好不容易熬到中午休息时间,舒瑾几乎是用最后一点力气走到员工休息室。她瘫坐在椅子上,浑身都在发抖。摸摸额头,好像更烫了。
“舒姐,你真得去看看医生。”王晓玲给她倒了杯热水,“你这样不行啊。”
“下午还有半天,坚持一下就好。”舒瑾接过水杯,小口小口地喝着。热水流过疼痛的喉咙,带来片刻的缓解。
“要不我跟张经理说一下,让你提前下班?”王晓玲还是不放心。
“别,真的不用。”舒瑾摇头,“我吃过药了,下午应该能好点。”
话虽这么说,下午的工作对她来说简直是煎熬。每一分钟都变得无比漫长,每一次弯腰都让她头晕目眩。有好几次,她不得不停下来,靠着货架喘口气。同事们看出她的不对劲,都劝她去休息,但她还是咬牙坚持着。
下午四点,终于到了下班时间。舒瑾换下工作服时,手抖得连扣子都解不开。最后是王晓玲帮她换的。
“舒姐,你这样怎么回家啊?我送你吧。”王晓玲说。
“不用,我坐公交车就行。”舒瑾虚弱地摇头,“你自己也要回家,别耽误了。”
“可是...”
“真的没事。”舒瑾勉强挤出一个笑容,“回家睡一觉就好了。”
走出超市时,雨还在下,天色更暗了。舒瑾撑着那把破伞,站在公交站等车。冷风夹着雨丝吹过来,她冻得直打哆嗦。公交车迟迟不来,她觉得自己快要站不住了。
好不容易等到车,上车后才发现身上只剩两块钱——刚好够车费,连再去买药的钱都没有了。她找了个靠窗的座位坐下,头靠在冰凉的玻璃上,闭上眼睛。
到家时,天已经完全黑了。舒瑾几乎是爬着上楼的,每一步都像踩在棉花上。打开门,她没有开灯,直接倒在床上。浑身每一处关节都在疼,头像是要裂开一样。

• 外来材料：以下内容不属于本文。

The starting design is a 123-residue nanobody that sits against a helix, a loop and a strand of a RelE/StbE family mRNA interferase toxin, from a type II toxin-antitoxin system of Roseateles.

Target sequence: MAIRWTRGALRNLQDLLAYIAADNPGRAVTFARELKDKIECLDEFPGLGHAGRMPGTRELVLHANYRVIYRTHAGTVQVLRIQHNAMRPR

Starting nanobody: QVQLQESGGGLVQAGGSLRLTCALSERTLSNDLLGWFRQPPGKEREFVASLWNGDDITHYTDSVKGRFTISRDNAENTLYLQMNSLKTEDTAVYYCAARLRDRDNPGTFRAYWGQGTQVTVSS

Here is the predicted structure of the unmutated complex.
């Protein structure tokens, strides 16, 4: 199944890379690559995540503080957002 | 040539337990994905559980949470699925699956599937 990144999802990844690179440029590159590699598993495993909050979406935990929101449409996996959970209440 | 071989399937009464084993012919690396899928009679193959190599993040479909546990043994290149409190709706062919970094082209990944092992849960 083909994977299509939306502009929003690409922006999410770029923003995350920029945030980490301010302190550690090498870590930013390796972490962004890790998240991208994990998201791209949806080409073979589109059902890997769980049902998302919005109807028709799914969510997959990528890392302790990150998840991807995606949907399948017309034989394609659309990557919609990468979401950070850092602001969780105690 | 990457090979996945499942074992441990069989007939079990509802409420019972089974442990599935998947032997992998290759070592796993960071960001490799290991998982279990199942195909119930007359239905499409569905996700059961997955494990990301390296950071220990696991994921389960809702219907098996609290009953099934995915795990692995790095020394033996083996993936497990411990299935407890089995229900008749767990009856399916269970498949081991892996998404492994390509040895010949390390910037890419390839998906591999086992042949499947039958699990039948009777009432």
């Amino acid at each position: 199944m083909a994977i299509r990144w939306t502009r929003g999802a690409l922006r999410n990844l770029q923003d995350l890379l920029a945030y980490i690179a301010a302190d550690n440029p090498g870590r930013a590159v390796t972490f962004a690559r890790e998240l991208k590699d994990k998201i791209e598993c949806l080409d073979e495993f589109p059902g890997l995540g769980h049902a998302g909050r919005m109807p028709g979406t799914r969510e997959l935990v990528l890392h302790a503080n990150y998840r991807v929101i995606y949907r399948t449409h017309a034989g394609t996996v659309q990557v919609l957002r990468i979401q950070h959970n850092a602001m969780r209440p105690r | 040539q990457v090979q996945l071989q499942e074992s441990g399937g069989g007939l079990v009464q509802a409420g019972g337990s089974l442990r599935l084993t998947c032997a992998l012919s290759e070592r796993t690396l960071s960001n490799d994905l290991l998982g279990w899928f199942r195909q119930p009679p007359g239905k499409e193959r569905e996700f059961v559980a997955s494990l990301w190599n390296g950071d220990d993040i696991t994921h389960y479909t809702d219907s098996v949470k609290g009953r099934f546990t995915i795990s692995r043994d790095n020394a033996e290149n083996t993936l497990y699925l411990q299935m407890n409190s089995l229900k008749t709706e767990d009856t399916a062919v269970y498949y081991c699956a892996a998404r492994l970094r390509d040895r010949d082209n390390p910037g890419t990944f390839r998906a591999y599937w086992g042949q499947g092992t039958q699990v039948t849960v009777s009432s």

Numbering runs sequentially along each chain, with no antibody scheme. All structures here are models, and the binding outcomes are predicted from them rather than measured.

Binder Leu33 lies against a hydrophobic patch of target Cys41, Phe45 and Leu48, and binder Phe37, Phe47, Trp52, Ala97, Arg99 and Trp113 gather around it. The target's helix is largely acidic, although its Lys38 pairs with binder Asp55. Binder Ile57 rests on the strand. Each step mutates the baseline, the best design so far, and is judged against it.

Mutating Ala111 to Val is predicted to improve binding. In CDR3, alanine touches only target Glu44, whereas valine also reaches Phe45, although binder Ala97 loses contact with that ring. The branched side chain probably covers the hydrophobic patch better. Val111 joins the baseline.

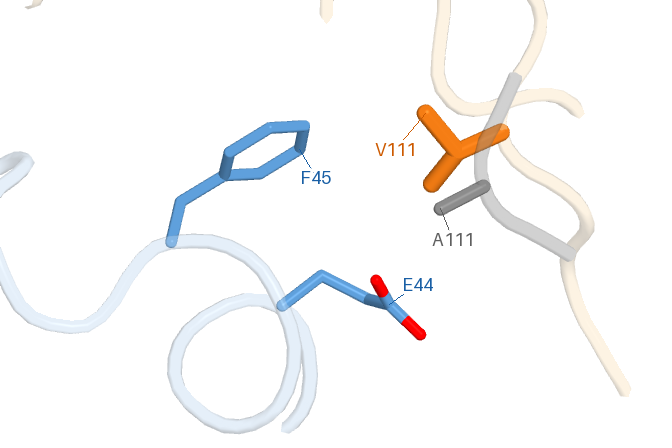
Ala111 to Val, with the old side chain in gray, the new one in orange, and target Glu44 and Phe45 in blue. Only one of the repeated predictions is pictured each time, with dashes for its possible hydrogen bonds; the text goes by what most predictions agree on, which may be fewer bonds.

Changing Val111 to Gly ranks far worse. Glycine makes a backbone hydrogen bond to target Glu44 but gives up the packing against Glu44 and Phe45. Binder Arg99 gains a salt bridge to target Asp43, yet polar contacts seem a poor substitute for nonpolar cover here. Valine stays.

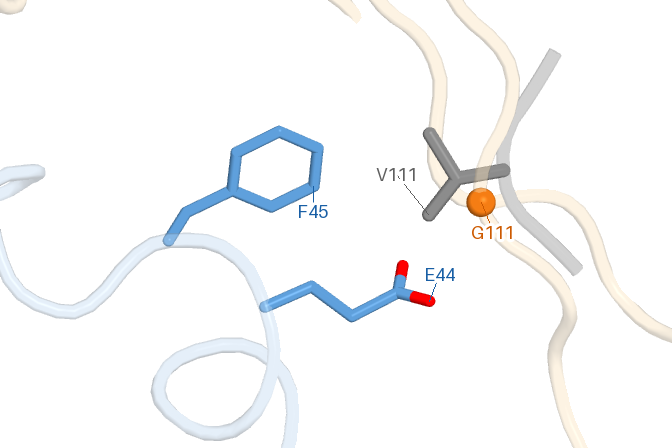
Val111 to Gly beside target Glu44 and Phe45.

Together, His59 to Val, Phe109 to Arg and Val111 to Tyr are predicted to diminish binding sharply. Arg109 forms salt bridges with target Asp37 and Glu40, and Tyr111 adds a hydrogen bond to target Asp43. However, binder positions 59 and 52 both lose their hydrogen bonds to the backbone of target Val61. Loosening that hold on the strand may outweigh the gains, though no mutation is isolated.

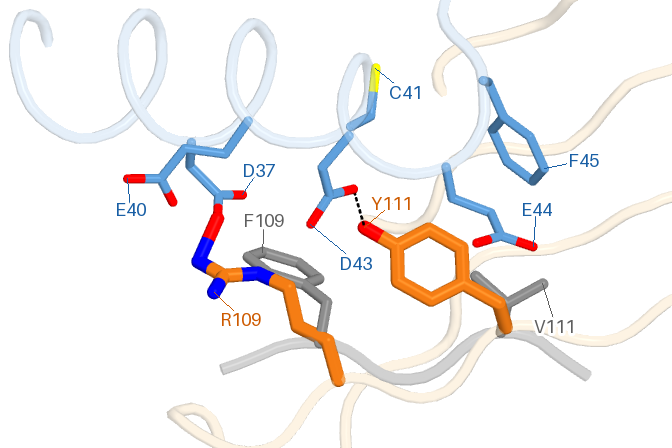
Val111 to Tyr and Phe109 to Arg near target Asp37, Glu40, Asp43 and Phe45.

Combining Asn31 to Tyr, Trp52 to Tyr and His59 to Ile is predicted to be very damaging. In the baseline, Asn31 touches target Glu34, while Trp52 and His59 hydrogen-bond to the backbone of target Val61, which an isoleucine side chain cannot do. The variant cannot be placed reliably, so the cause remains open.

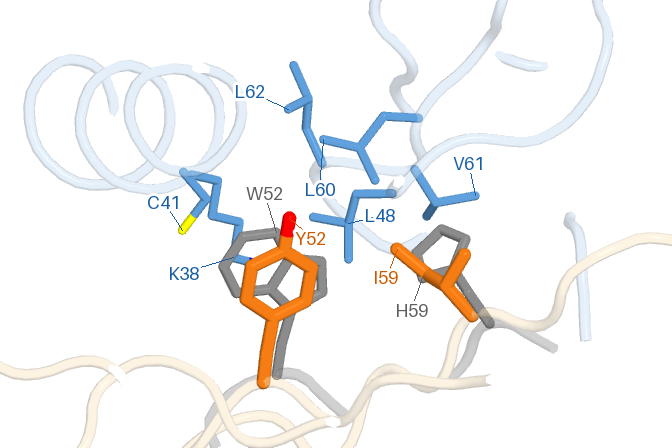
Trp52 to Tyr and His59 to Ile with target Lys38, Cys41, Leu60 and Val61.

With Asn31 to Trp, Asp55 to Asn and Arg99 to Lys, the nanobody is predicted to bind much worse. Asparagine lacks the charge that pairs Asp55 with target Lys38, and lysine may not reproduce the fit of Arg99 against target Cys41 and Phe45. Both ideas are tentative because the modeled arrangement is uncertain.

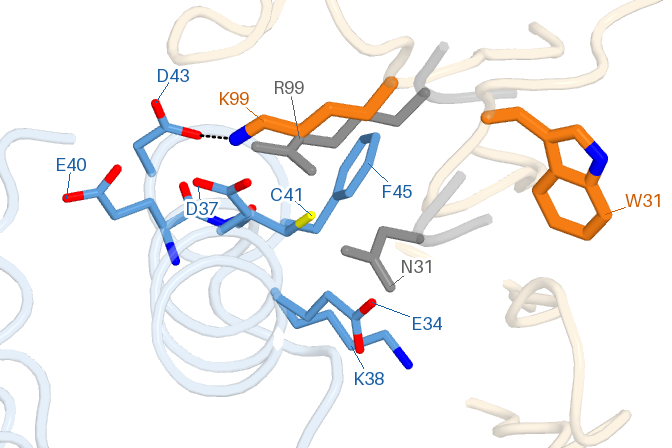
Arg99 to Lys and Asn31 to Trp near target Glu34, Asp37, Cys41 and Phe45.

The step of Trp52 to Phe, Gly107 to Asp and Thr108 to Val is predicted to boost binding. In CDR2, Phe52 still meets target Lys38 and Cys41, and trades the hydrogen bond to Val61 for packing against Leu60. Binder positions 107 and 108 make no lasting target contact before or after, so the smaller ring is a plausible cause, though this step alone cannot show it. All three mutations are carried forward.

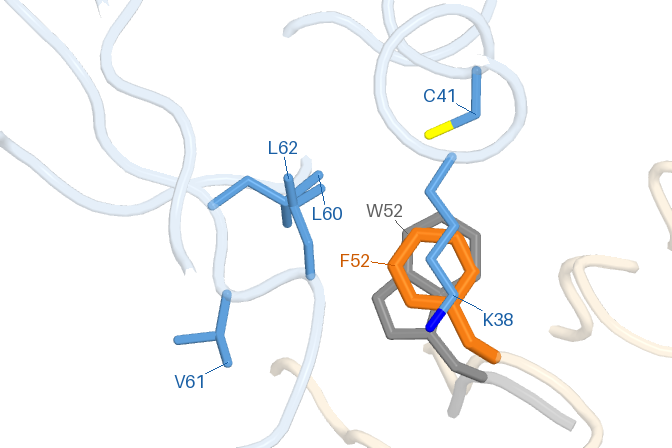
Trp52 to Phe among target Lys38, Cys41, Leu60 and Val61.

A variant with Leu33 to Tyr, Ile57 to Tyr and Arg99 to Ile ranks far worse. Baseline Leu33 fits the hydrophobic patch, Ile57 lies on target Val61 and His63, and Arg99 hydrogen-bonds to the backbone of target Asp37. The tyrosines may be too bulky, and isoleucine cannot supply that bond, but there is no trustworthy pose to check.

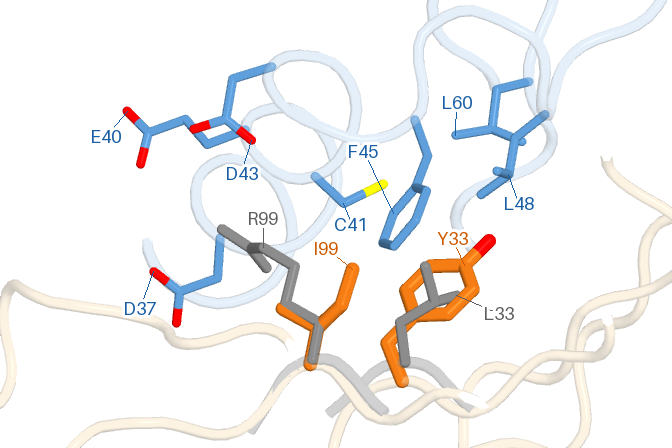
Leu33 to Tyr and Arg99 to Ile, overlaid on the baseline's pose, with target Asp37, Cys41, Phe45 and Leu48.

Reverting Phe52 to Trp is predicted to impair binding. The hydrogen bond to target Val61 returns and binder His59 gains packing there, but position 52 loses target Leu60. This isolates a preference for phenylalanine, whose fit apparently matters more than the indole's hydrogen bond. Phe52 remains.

躺了很久,她才挣扎着起身,想烧点热水喝。走到厨房才发现,煤气罐空了。她忘了去换,这个月的预算里也没留出这笔钱。
舒瑾回到床上,用被子把自己裹紧,但还是在发抖。窗外的雨声越来越大,敲打着窗户,像无数根细针扎在她的神经上。她想起从前生病的时候,江弈总是守在床边,一会儿给她量体温,一会儿喂她喝水,整夜整夜地不睡。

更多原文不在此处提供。